Я вернулась к хижине и позавтракала на свежем воздухе, стараясь брать по чуть-чуть с каждого блюда, чтобы Дикого не обидеть. На сей раз, к счастью, насекомых в меню не было. Едва я сплюнула последнюю косточку, как увидела направлявшуюся в мою сторону процессию в составе старой жрицы, раскрашенного воина, напугавшего меня накануне, — я догадалась, что он был вождем не только нашедшего меня отряда, но и племени в целом, — и двух помощников жрицы.
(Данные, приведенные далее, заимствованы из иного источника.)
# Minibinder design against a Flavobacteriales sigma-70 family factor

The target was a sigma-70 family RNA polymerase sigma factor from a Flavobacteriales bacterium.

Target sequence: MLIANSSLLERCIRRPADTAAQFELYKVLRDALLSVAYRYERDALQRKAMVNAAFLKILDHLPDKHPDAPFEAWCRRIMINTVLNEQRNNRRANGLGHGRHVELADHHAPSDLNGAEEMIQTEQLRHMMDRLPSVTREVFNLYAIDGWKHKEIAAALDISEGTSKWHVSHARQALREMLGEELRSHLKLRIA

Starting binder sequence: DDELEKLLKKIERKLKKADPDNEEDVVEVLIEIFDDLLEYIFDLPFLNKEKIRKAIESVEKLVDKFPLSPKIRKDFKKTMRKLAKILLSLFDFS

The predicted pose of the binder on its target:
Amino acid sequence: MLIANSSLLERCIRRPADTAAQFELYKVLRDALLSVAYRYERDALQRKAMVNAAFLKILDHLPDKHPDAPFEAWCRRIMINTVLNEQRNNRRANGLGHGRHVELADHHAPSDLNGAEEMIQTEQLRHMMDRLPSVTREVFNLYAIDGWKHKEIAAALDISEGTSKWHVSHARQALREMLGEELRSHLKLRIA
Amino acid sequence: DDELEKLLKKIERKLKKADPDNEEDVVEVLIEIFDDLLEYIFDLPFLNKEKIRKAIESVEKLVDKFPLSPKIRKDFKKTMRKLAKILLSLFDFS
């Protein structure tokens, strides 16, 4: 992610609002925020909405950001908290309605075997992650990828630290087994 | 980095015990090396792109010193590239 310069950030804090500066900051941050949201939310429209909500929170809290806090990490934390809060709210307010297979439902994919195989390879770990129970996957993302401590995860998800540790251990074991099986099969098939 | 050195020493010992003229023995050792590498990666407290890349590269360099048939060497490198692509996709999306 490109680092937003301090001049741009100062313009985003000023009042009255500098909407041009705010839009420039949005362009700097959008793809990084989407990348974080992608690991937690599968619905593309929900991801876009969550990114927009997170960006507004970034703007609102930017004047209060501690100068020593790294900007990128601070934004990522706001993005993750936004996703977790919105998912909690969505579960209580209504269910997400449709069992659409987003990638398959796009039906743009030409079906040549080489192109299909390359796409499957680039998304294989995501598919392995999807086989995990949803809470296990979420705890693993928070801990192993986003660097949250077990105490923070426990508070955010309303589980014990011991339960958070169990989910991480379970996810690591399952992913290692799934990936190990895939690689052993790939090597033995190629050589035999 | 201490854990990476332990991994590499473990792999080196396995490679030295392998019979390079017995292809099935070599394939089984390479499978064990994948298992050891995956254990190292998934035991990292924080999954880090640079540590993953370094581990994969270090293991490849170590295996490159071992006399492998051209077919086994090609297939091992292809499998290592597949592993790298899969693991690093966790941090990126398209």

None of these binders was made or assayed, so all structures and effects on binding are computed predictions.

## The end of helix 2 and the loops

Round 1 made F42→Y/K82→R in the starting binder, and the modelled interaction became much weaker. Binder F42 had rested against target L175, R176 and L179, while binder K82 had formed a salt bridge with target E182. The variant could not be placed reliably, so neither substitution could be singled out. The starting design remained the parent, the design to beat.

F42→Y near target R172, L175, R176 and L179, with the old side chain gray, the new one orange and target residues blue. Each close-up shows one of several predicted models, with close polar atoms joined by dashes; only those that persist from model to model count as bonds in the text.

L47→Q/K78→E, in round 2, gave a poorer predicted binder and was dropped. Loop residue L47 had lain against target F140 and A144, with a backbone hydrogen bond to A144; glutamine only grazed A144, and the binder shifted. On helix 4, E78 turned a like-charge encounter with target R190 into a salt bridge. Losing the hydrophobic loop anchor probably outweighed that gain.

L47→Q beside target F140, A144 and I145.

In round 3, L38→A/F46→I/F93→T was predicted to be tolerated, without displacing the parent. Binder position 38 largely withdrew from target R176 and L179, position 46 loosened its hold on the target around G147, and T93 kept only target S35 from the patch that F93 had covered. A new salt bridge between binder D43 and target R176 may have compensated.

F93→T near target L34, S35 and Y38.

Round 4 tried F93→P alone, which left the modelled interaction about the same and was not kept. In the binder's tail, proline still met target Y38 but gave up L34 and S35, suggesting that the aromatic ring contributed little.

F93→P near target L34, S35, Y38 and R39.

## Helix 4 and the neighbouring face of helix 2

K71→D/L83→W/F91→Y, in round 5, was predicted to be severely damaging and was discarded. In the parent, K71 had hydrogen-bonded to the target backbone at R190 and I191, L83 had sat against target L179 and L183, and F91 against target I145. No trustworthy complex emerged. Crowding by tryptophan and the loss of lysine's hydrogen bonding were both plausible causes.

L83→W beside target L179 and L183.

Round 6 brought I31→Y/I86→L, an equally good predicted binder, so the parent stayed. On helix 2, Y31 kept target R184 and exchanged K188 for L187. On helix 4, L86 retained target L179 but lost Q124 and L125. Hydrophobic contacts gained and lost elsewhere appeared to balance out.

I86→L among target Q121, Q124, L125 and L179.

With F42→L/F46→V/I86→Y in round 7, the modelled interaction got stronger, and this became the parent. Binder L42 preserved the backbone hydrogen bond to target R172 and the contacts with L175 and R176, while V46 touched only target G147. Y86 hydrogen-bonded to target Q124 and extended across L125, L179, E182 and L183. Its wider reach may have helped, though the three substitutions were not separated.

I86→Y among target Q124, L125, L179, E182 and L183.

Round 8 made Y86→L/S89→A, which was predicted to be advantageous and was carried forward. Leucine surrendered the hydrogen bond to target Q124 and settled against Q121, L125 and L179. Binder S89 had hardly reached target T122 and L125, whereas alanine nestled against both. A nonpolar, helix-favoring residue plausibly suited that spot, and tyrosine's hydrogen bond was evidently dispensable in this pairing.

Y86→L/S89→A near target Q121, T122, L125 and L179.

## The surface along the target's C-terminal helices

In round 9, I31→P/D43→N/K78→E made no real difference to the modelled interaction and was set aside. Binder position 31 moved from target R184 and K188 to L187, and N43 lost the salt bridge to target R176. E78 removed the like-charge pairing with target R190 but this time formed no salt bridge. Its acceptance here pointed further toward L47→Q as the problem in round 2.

На мгновение перед моими глазами вновь мелькнула струя крови, стекающая в глиняный таз.
— Эййэ, — приветствовала меня старуха (кажется, правильно это слово звучало именно так) и добавила еще что-то почтительным тоном.
Я поняла, что мне предлагается следовать за ними. Вид у них был столь торжественный, что я подумала, не дополнить ли мне мои штаны прочими предметами туалета, но, взглянув еще раз на «костюмы» моих провожатых, решила, что здесь без этого вполне можно обойтись.
Мы покинули селение, но на сей раз шли не на запад, к реке, а на север. Лес здесь становился гуще, все чаще приходилось пробираться через заросли какой-то полутравы-полукустарника с раскинутыми веером тонкими длинными листьями. С ветвей низко свисали толстые, почти с руку, бурые лианы, под ногами то хрустели толстые скользкие стебли, то чавкала прохладная грязь, и я уже жалела об оставленных в хижине сапогах, но мне казалось, что я уроню себя в глазах туземцев, если потребую вернуться. Сами-то они шагали по джунглям, как по пляжу.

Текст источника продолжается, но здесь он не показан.